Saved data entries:
|---|

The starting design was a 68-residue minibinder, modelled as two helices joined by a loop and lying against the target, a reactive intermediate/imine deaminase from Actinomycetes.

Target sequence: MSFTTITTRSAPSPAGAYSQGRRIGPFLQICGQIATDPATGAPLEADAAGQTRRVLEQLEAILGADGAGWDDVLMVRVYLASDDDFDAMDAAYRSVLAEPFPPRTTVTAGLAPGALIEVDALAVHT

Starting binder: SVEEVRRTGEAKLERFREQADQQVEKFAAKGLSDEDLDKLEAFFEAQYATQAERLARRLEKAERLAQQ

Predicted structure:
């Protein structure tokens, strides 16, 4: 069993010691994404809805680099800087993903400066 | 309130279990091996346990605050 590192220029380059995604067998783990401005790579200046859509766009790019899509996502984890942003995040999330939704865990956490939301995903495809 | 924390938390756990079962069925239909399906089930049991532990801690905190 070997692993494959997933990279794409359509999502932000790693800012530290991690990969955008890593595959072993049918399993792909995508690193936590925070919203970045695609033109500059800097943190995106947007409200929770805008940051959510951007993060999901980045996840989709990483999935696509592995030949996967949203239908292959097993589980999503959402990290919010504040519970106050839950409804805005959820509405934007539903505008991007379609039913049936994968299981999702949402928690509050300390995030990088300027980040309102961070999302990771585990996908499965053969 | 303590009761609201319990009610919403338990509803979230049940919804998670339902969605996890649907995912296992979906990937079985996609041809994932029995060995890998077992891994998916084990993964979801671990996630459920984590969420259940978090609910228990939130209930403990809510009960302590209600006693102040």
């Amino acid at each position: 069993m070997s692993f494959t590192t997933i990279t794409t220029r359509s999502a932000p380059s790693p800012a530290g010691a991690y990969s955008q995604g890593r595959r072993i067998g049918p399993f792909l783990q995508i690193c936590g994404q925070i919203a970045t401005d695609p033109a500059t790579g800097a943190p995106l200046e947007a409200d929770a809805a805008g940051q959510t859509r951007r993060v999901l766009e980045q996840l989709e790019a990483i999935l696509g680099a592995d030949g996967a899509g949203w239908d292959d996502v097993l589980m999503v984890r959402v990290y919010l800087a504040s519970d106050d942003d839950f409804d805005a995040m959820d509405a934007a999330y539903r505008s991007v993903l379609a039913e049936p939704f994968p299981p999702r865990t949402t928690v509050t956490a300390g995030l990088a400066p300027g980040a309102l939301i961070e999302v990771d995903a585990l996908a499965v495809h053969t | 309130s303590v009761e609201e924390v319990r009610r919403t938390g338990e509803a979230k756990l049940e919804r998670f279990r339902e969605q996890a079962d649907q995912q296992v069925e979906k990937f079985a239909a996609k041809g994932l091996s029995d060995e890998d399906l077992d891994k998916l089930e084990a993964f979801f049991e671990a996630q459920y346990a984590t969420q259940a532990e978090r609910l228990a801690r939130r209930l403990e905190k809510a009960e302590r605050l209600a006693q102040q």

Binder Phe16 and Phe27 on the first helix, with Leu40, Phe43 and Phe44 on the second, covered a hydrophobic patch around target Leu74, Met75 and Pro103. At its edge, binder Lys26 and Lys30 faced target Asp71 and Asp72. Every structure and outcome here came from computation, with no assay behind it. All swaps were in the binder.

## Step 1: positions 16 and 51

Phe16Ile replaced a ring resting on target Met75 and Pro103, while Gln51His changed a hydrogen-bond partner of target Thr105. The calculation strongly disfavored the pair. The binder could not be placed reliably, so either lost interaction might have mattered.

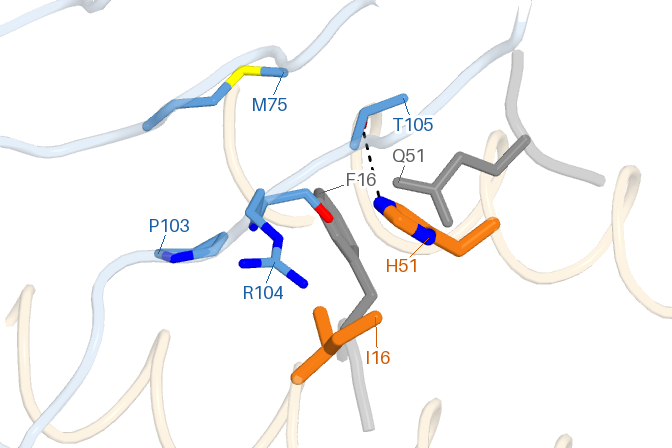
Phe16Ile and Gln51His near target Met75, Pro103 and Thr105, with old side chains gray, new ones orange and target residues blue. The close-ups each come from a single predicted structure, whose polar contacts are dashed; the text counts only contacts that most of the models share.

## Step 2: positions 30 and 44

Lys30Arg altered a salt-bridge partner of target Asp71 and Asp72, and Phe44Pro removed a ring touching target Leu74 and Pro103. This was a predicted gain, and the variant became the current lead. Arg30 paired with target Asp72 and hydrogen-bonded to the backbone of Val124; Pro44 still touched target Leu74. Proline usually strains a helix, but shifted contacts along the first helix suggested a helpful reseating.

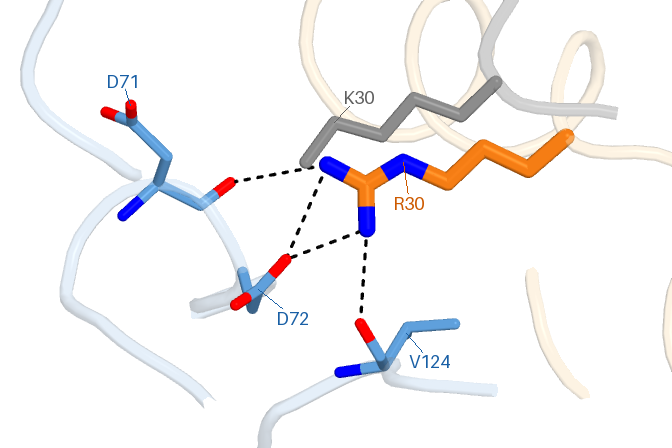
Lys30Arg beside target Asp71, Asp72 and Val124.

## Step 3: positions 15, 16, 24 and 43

|---|

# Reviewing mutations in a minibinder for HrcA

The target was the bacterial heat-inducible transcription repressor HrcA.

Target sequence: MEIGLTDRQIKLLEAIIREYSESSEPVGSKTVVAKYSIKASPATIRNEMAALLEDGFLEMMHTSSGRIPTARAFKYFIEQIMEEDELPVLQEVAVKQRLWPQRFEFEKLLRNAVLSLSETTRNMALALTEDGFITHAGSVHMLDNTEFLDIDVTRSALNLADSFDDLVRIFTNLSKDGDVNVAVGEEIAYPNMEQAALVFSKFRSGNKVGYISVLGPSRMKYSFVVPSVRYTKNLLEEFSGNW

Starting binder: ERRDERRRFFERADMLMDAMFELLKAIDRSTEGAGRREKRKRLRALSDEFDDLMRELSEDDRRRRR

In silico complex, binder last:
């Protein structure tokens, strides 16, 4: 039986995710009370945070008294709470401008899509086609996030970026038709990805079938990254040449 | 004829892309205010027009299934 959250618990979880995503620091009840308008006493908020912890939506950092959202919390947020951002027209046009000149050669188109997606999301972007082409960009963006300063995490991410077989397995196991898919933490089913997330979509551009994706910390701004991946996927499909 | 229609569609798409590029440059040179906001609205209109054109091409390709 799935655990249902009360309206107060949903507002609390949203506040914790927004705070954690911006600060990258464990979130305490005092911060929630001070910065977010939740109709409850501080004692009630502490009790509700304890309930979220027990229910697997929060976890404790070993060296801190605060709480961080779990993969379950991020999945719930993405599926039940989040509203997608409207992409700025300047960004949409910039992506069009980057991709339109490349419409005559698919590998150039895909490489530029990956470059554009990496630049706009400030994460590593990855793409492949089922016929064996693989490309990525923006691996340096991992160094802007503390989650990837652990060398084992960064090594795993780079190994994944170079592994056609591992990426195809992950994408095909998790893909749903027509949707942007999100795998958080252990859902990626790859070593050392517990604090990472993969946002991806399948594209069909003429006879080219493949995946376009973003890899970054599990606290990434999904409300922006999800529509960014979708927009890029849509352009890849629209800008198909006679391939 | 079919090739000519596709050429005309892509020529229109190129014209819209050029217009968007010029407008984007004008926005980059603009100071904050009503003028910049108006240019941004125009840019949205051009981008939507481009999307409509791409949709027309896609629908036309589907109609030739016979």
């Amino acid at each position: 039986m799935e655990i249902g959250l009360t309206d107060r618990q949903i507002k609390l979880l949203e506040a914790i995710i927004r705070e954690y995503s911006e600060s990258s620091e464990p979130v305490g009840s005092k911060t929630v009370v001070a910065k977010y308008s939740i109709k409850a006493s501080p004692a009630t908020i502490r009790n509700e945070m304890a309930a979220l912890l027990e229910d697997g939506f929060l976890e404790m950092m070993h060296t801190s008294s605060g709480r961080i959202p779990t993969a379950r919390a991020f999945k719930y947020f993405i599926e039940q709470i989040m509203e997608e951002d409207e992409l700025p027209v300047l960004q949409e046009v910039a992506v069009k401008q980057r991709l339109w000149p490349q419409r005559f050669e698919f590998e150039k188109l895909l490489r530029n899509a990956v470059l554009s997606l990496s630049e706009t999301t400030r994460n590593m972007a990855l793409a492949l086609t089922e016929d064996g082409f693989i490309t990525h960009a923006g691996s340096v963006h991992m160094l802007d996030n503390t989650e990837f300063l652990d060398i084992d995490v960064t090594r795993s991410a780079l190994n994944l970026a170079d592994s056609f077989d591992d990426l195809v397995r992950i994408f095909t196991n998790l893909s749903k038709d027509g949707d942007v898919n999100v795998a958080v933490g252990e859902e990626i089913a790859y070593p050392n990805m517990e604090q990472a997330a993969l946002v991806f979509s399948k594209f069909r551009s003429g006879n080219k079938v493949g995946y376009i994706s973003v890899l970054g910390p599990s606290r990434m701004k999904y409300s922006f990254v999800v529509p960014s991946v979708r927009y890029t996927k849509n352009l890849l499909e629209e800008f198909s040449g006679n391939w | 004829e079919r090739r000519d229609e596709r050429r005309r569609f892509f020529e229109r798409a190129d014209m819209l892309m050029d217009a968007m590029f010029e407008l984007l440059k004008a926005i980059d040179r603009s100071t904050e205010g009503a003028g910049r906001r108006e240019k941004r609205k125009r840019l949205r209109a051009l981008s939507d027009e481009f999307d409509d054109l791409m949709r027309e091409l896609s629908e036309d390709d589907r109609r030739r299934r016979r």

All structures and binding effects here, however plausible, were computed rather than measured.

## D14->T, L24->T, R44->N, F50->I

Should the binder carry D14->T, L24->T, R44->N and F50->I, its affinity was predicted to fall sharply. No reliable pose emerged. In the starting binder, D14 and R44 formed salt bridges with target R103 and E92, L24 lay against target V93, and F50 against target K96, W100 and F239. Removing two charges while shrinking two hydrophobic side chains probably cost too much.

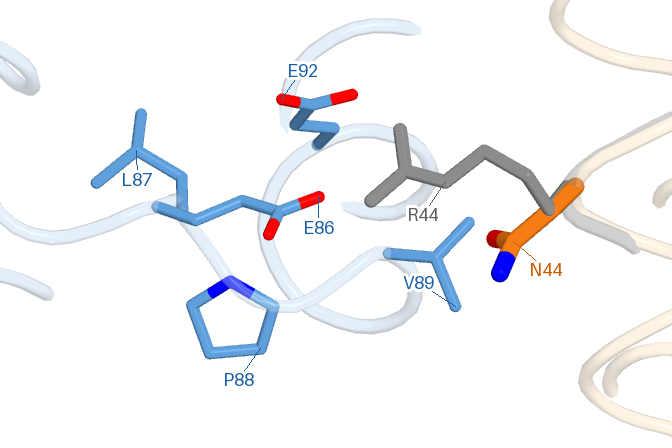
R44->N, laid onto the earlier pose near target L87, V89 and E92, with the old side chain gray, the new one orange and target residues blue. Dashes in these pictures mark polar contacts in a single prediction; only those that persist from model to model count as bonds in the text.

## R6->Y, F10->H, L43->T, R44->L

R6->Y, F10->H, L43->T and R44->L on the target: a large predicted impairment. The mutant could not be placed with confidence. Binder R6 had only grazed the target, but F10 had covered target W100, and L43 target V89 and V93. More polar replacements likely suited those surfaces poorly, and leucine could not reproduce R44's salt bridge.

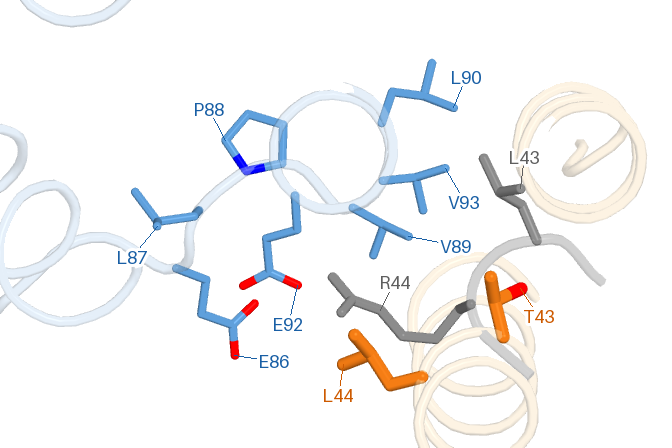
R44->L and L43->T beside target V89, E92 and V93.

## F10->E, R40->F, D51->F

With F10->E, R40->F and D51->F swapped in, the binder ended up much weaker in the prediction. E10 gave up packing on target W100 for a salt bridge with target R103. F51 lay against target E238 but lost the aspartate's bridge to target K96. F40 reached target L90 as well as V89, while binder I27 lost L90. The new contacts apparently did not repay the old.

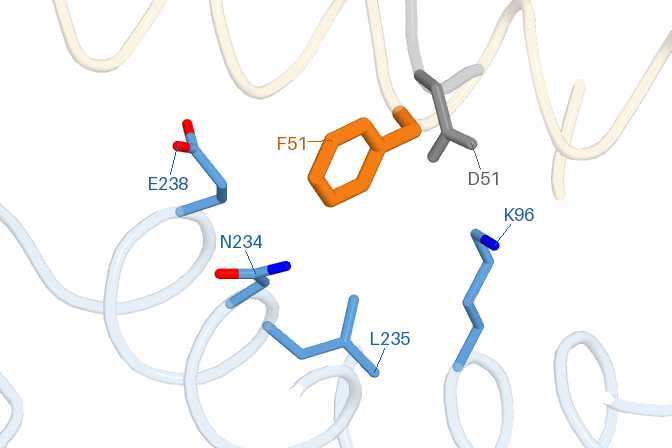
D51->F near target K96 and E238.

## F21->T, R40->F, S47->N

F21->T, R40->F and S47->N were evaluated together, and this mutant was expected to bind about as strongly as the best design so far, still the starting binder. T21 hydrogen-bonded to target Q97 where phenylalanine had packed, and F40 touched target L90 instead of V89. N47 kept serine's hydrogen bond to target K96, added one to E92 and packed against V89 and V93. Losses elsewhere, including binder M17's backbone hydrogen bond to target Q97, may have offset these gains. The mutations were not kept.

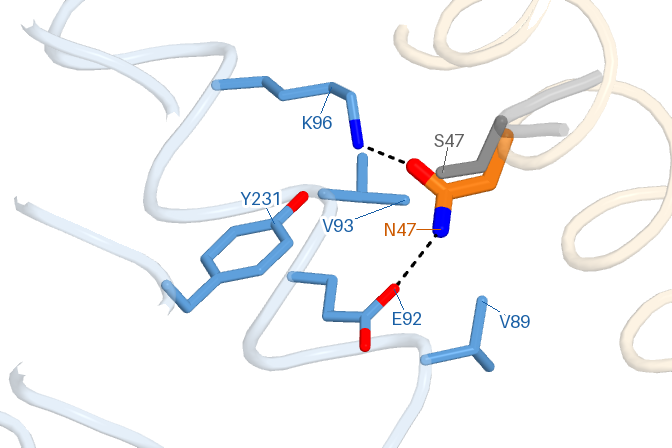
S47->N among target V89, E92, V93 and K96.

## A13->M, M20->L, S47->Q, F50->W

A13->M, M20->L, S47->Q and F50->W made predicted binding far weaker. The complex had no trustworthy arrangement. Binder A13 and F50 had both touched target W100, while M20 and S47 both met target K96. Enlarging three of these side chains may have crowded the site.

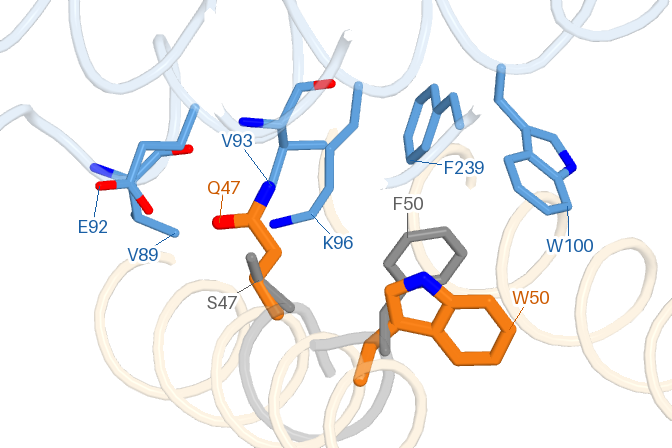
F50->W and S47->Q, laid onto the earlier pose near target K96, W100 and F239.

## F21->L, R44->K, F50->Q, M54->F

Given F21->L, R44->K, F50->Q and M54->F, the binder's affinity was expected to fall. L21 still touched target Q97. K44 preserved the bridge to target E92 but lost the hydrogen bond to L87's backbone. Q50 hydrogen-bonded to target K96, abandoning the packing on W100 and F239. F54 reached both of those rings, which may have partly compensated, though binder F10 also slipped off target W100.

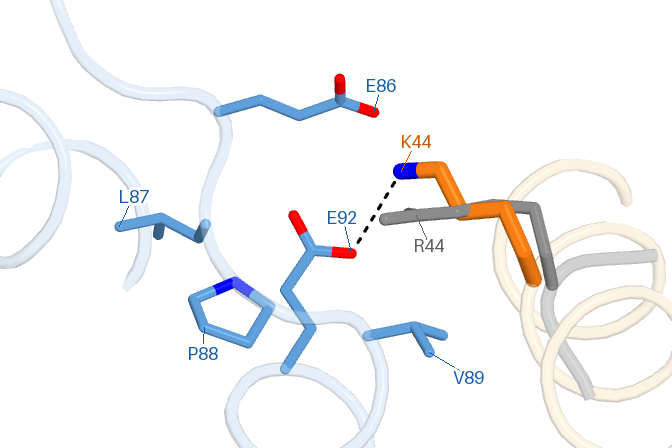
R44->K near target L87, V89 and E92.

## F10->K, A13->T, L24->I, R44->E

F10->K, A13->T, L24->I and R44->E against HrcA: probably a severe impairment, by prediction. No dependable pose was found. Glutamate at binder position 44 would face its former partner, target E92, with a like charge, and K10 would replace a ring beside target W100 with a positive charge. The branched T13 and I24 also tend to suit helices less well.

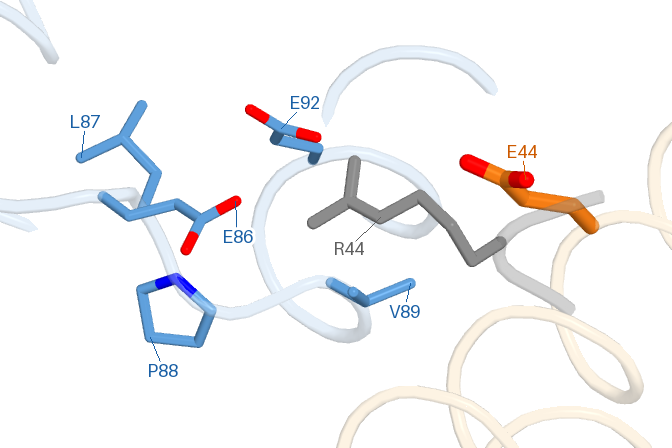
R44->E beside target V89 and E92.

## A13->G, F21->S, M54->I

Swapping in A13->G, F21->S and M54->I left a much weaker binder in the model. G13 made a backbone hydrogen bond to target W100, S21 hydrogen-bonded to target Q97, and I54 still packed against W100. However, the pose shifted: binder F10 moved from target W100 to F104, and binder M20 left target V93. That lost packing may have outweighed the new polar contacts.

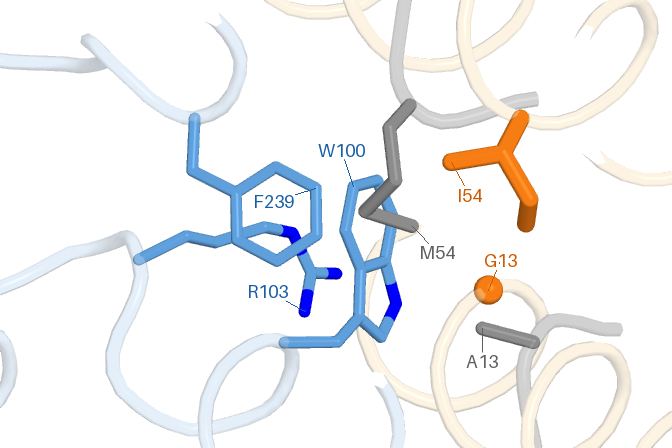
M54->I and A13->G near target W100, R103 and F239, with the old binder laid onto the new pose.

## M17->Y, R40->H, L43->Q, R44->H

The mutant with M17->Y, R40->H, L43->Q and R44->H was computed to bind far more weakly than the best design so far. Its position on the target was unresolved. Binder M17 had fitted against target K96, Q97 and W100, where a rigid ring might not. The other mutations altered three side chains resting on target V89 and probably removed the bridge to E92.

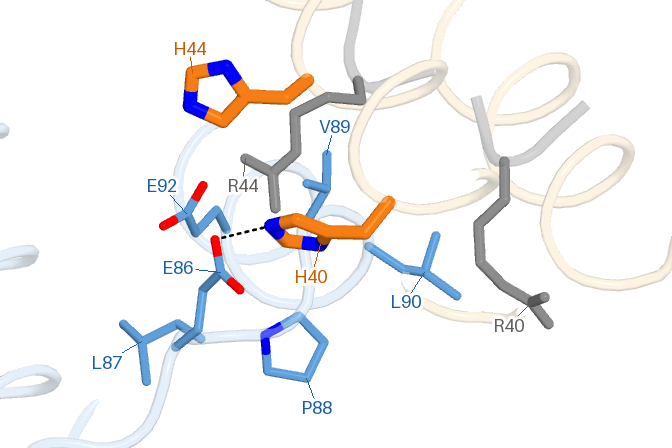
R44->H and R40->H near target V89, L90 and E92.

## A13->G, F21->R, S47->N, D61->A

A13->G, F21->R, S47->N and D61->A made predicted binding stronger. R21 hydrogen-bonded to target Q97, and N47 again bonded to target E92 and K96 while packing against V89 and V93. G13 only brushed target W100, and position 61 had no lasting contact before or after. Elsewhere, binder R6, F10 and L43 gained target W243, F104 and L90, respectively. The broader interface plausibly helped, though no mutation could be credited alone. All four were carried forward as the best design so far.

|---|

_Work order_:
Go through the entries above and copy each line holding the string "near".

_Task solution_:
Phe16Ile and Gln51His near target Met75, Pro103 and Thr105, with old side chains gray, new ones orange and target residues blue. The close-ups each come from a single predicted structure, whose polar contacts are dashed; the text counts only contacts that most of the models share.
R44->N, laid onto the earlier pose near target L87, V89 and E92, with the old side chain gray, the new one orange and target residues blue. Dashes in these pictures mark polar contacts in a single prediction; only those that persist from model to model count as bonds in the text.
D51->F near target K96 and E238.
F50->W and S47->Q, laid onto the earlier pose near target K96, W100 and F239.
R44->K near target L87, V89 and E92.
M54->I and A13->G near target W100, R103 and F239, with the old binder laid onto the new pose.
R44->H and R40->H near target V89, L90 and E92.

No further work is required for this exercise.